In Walla Walla, Mr. Isaacs was a merchant and manufacturer of flour. He had imported from Switzerland the first of the modern mill machinery used in his business. He planted experimental orchards and vineyards to test the best varieties for the climate and introduced the most productive wheat seed to the farmers of that region. He held progressive views and he urged the farmers to adopt upland-dry-farming long before it was considered practical. He was also an amateur musician, playing the violin from the age of 12 until he was 75. His diverse interests, his intellect, and his sympathies with the feminist cause encouraged his wife in her aspirations.

As Mrs. Isaacs became older, she developed many new ideals—all clearly indicated by her early reading, her pronounced literary instincts and her devotion to the welfare and betterment of women. In Walla Walla, she was a pronounced leader in civic improvement. With five women coadjutors, she secured the institution and appointment of a woman probation officer for that city, credit being due to Isaacs for the idea of the Salvation Army captain serving in that role. She was active in securing the installation of the first street drinking fountains. She was prime mover in the city library and president of the Walla Walla Woman's Exchange. Her activities were always diversified and her interest intelligently applied by striking at the most acute of the city's needs at the proper time to bring them to prompt adoption.

Isaacs was a charter member of the first women's club in Walla Walla organized in 1886; was one of the first dozen in all the U.S. She was a prominent worker in the Symphony Orchestra Club, belonging also to the Sunshine and Educational Clubs.

Isaacs took a prominent part in the first equal suffrage movement in Washington Territory days. Under the guidance of Abigail Scott Duniway of Portland, Oregon, a lifelong friend and coworker, Isaacs was instrumental in securing from Congress a "head" for the "headless" Suffrage bill passed by the Legislature of the Washington Territory in 1885, later declared unconstitutional by Judge George Turner. Isaacs served as president of the Walla Walla Woman's Suffrage Club at a time when such clubs were not at all popular in general opinion. Their home, "Brookside", was referred to frequently as "the cradle of equal suffrage in Washington". In her suffrage activities, Isaacs was backed by her husband who, as a member of the state legislature, in 1886, introduced a woman's suffrage measure into the House. During the campaign of 1910, she was an officer of the Washington State Suffrage Association in charge of Letter Writers.

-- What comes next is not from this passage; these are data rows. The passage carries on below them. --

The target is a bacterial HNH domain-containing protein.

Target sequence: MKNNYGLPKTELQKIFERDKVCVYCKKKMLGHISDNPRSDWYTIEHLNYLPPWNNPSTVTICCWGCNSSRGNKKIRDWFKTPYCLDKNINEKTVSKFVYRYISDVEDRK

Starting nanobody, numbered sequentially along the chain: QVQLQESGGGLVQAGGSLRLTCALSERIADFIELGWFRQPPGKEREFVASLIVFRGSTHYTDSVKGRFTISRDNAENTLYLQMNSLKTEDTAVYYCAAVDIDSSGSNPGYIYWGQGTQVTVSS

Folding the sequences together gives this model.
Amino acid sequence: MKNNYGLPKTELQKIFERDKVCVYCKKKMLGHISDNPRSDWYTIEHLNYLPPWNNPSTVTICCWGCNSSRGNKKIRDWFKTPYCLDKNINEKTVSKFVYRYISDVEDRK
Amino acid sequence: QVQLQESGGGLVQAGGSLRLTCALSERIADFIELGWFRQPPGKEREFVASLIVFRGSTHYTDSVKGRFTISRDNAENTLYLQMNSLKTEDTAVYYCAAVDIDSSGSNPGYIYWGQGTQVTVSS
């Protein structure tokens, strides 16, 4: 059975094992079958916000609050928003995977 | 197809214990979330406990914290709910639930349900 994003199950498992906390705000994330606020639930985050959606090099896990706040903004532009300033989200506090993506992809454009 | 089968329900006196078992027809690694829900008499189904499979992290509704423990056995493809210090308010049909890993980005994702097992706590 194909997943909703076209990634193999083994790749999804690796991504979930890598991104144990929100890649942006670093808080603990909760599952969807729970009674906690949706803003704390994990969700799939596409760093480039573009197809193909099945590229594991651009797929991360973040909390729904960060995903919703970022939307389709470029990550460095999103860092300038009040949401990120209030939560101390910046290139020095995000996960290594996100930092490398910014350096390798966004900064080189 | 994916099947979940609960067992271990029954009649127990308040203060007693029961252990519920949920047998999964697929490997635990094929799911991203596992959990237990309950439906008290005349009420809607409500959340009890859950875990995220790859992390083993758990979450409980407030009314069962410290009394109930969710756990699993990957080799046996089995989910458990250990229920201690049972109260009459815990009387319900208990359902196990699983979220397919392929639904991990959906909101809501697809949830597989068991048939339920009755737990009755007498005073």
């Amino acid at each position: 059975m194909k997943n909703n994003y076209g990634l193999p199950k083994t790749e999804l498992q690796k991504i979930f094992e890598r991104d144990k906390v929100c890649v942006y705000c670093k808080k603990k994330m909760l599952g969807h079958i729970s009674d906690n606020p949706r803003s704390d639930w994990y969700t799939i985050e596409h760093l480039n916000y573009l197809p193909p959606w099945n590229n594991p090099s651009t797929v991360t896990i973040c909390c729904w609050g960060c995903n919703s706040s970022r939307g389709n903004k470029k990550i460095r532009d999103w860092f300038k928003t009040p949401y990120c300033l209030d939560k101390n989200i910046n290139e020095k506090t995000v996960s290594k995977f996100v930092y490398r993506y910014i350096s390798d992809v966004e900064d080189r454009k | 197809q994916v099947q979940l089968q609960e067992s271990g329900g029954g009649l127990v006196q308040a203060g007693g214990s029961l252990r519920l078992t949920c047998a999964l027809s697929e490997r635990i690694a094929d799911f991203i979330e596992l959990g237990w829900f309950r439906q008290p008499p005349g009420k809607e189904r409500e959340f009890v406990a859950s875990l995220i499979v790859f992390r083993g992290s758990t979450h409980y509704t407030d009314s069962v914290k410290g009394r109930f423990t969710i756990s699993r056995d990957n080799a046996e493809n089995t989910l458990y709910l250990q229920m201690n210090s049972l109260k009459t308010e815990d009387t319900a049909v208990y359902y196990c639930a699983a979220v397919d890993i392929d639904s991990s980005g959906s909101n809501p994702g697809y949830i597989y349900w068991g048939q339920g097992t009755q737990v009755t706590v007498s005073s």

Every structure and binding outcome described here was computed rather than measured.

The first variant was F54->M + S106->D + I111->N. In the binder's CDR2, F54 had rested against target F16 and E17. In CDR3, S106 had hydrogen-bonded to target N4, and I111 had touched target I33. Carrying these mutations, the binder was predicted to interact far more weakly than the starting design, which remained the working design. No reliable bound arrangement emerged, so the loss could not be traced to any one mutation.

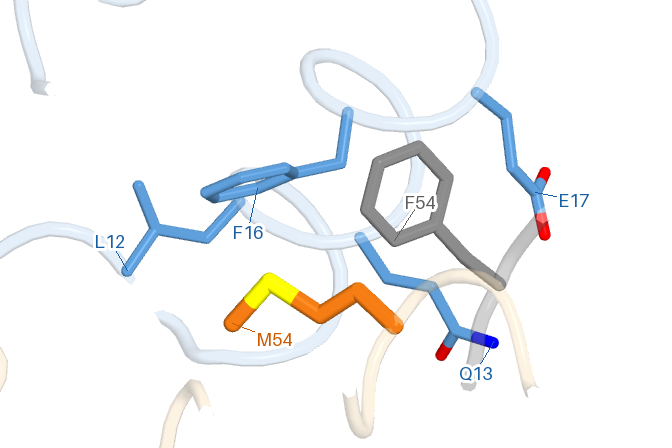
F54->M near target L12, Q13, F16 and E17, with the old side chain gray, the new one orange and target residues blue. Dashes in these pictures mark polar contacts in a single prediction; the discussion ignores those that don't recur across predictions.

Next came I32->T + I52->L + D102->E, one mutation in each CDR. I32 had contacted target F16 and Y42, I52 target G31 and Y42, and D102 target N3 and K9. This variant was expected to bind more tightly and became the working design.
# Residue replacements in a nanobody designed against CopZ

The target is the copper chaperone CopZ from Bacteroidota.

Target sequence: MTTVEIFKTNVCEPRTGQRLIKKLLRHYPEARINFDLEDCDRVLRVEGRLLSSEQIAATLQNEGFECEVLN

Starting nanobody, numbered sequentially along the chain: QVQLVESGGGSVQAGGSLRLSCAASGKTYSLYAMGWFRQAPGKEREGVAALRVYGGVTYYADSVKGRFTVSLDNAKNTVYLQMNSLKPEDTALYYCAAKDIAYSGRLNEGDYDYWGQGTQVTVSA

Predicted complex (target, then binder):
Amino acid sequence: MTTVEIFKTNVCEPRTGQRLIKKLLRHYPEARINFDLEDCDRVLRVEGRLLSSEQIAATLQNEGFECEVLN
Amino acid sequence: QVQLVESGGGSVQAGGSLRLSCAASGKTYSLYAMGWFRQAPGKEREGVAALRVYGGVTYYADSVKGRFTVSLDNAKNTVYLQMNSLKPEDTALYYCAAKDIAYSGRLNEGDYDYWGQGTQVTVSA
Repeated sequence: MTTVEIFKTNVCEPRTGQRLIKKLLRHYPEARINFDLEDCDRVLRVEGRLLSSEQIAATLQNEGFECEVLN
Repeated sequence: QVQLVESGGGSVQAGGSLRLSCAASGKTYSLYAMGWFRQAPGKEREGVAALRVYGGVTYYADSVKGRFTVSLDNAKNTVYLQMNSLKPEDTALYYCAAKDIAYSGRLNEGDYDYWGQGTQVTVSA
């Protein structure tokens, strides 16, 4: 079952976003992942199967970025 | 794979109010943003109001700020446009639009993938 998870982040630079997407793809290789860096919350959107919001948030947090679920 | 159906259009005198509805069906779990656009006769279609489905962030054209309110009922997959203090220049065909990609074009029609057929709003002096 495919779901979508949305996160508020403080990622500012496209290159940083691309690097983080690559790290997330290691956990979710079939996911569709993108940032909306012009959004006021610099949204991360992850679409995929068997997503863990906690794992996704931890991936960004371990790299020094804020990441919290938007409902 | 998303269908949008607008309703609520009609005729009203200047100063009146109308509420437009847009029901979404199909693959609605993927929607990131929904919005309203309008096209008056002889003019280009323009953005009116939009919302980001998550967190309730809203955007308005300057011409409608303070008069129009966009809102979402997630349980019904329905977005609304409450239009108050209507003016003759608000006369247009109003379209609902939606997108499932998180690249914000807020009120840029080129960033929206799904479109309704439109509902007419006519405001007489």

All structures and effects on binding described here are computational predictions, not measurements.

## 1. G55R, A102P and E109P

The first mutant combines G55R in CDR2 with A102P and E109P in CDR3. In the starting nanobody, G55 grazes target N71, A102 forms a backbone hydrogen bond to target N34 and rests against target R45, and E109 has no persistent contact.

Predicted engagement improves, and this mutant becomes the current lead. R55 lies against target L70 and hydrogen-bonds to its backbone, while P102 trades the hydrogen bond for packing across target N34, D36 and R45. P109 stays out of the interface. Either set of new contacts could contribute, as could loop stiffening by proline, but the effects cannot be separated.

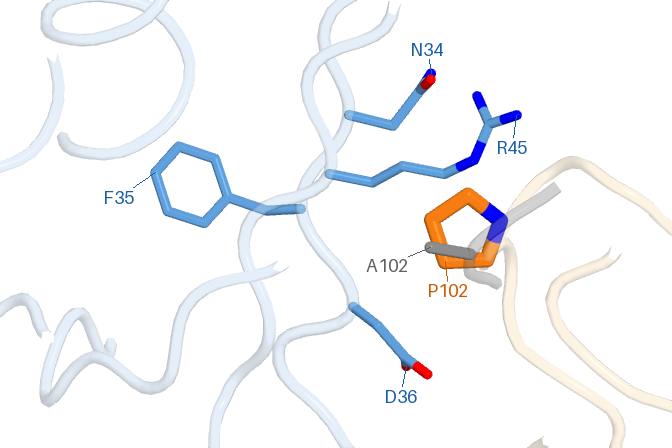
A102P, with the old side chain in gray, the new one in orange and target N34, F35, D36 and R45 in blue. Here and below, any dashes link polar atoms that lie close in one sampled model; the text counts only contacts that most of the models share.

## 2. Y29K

None of her poetry was ever published, but some essays and historical sketches were printed in The Pacific Monthly, Overland, and other periodicals under various pen names, while her correspondence was extensive as historian and letter writer for some years for the Washington Equal Suffrage Association, and the National Council of Women Voters.

==Personal life==
Isaacs was one of the organizers of the Unitarian Church in Walla Walla in 1877. Later, she became a Christian Scientist, believing it a natural sequence from Unitarianism.

The Isaacs had eight children: Elizabeth, Harry, an unnamed infant, Grace, Charlotte, Edwin, Walter, and John.

Lucie Fulton Isaacs died in Walla Walla, Washington on November 20, 1916.